EQ-5D and SF-12 showed a discrimination ability in measuring the HRQoL of pregnant women living with HIV. The construct validity was identified for EQ-5D and SF-12 in the study. The respective constructs of EQ-5D and EQ-VAS may not overlap. Pregnant women living with HIV in the study gave more weight to their mental health when they provided a total health rating in EQ-VAS. EQ-VAS could explain the limitations of the EQ-5D dimension scores with ceiling effects in the survey. The results of our study could help to determine the suitable HRQoL instruments for pregnant women living with HIV and provide evidence for the proper comparison of EQ-5D and SF-12.

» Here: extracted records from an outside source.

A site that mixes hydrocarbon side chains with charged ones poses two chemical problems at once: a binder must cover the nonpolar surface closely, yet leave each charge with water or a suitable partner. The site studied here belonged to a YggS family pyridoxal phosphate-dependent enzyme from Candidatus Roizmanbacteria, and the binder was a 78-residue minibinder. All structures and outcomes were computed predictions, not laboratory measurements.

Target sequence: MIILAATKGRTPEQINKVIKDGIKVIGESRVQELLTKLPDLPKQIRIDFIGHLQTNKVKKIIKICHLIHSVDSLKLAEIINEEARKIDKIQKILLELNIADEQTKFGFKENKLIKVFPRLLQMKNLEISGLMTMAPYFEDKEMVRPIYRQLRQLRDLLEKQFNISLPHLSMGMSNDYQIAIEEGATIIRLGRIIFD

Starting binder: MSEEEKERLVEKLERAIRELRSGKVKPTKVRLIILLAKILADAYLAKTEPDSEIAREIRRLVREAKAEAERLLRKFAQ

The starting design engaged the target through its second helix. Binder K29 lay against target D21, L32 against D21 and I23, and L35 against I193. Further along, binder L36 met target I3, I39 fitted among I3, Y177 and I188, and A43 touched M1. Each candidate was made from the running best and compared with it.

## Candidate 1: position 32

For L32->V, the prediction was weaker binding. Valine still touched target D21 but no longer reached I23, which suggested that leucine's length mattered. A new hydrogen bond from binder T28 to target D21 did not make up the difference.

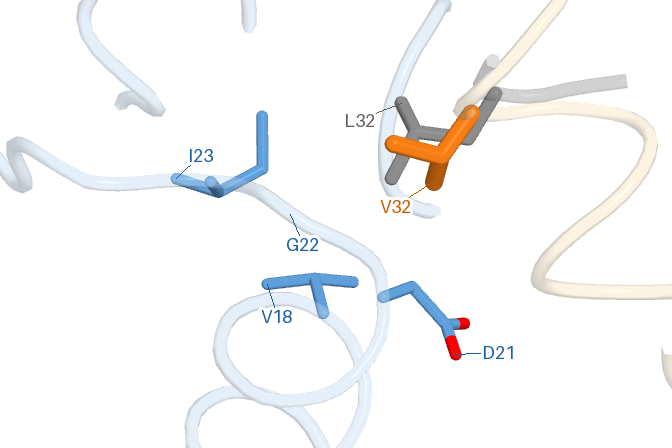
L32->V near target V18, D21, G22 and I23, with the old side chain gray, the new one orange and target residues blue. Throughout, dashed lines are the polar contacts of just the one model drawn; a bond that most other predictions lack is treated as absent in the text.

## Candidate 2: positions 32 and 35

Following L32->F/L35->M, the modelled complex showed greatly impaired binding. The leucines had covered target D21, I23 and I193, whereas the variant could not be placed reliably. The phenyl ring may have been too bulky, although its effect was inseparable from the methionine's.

本文研究了两种通用测量工具EQ-5D和SF-12在评估中国云南省昆明市、宜良县、大关县、龙川县、腾冲县、龙陵县和凤庆县感染艾滋病毒的孕妇的健康相关生活质量(HRQoL)方面的特性和表现。
作为预防艾滋病毒母婴传播(PMTCT)筛查项目的一部分,2016年4月至6月在中国云南省的七个母婴保健中心进行了一项回顾性横断面调查。研究中使用的人口统计学和艾滋病毒感染相关信息通过研究人员设计的问卷收集。HRQoL信息使用两种通用量表收集:EQ-5D和SF-12。
共调查了101名平均年龄为30.4±5.1岁的孕妇。自感染诊断以来的平均时间为5.8±3.4年。只有一名婴儿(1.0%)艾滋病毒呈阳性,56名(55.4%)婴儿艾滋病毒呈阴性。44名(43.6%)婴儿的艾滋病毒感染状况未知。EQ-5D功能维度与PCS-12之间的关系以及EQ-5D焦虑/抑郁维度与MCS-12之间的关系更强。PCS-12和MCS-12得分处于中位数及以下的人被归类为健康状况较差,而得分高于中位数的人被归类为健康状况较好。在EQ-5D各维度上均报告无问题的受访者根据SF-12分量表得分中位数进行划分。得分处于中位数及以下的人被归类为健康状况较差,而得分高于中位数的人被归类为健康状况较好。这些受试者的VAS得分也与SF-12得分的中位数划分存在显著差异。

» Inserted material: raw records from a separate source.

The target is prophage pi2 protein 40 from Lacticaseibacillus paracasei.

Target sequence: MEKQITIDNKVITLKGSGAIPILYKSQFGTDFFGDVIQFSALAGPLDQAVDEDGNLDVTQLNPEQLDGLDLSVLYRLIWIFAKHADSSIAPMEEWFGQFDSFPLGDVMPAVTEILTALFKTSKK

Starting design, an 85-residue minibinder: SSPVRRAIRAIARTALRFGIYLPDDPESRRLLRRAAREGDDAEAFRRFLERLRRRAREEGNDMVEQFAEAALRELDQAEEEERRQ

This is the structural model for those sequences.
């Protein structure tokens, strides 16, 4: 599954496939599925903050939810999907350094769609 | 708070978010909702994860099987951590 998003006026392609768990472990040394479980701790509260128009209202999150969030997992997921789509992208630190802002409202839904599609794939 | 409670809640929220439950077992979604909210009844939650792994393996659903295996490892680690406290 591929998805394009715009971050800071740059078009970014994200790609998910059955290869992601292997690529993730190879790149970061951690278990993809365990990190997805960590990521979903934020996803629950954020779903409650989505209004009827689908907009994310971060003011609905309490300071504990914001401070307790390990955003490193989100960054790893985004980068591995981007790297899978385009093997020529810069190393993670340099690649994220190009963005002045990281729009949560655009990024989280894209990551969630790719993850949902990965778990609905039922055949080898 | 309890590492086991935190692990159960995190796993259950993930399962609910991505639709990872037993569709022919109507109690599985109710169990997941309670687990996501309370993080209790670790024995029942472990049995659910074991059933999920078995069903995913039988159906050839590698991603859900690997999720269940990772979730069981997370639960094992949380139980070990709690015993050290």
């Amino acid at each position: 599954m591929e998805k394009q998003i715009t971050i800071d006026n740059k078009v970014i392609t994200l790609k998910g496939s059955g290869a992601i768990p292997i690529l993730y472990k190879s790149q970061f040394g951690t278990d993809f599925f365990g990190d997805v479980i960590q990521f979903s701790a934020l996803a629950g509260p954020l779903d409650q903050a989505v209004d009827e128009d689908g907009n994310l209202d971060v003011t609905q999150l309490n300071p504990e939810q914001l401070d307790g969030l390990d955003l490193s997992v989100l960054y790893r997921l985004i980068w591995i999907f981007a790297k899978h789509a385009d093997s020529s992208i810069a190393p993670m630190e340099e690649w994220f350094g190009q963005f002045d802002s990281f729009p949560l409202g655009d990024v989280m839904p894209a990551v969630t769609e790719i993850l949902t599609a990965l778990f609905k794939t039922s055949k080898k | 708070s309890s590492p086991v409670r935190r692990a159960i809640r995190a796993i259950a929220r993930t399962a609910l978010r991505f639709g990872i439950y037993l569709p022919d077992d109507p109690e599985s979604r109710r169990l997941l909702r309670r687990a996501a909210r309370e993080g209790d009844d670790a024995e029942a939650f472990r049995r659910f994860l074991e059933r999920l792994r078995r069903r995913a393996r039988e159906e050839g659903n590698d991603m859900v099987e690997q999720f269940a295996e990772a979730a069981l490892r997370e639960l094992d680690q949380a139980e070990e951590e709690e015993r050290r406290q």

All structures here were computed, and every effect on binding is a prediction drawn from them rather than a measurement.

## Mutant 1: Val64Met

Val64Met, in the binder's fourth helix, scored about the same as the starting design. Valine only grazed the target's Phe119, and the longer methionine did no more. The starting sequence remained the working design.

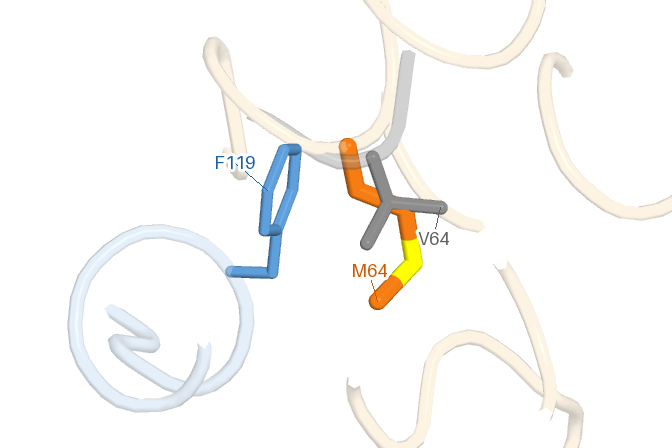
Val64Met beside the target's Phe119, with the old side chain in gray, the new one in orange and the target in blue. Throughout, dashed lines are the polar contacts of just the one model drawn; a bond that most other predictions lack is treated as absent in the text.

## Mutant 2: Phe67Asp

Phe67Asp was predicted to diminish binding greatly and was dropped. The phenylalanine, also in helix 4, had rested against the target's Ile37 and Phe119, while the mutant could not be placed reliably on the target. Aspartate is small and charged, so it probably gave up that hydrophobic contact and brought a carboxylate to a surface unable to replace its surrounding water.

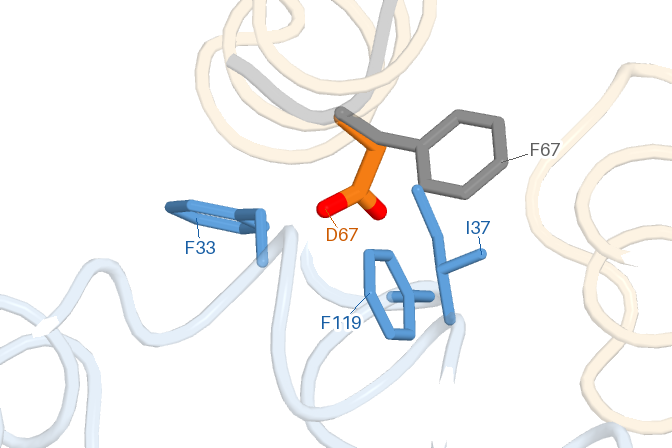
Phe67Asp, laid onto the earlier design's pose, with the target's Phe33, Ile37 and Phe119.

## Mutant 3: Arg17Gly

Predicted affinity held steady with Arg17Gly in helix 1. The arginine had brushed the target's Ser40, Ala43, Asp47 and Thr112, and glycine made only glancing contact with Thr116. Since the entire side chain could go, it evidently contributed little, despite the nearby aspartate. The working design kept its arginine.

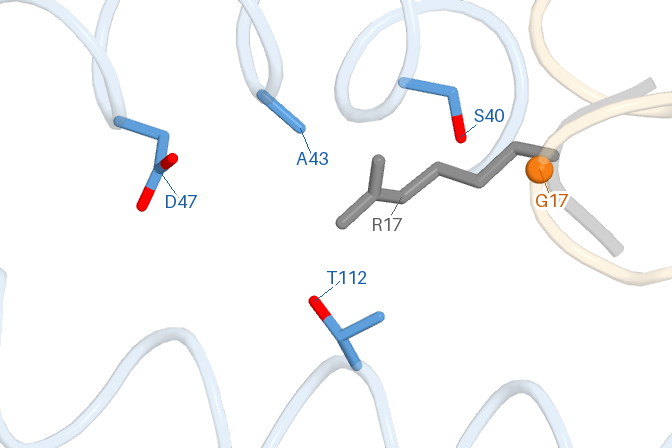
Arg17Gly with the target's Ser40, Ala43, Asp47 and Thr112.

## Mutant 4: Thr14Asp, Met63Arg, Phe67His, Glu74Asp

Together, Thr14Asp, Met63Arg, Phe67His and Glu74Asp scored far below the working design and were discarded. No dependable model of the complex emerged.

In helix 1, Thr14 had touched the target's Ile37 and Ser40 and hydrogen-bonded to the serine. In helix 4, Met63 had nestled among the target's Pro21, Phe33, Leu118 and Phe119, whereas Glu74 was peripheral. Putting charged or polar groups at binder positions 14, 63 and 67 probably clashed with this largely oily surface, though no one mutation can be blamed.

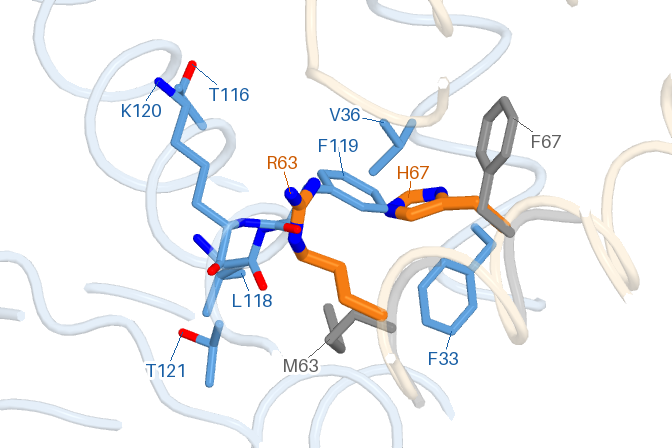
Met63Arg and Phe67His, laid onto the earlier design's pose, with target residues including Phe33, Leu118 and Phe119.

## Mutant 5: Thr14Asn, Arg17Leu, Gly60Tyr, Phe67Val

EQ-5D和SF-12在测量感染艾滋病毒的孕妇的HRQoL方面显示出区分能力。本研究确定了EQ-5D和SF-12的结构效度。EQ-5D和EQ-VAS各自的结构可能不重叠。本研究中感染艾滋病毒的孕妇在通过EQ-VAS提供总体健康评分时更重视其心理健康。EQ-VAS可以解释调查中EQ-5D维度得分存在天花板效应的局限性。我们的研究结果有助于确定适合感染艾滋病毒孕妇的HRQoL工具,并为EQ-5D和SF-12的合理比较提供证据。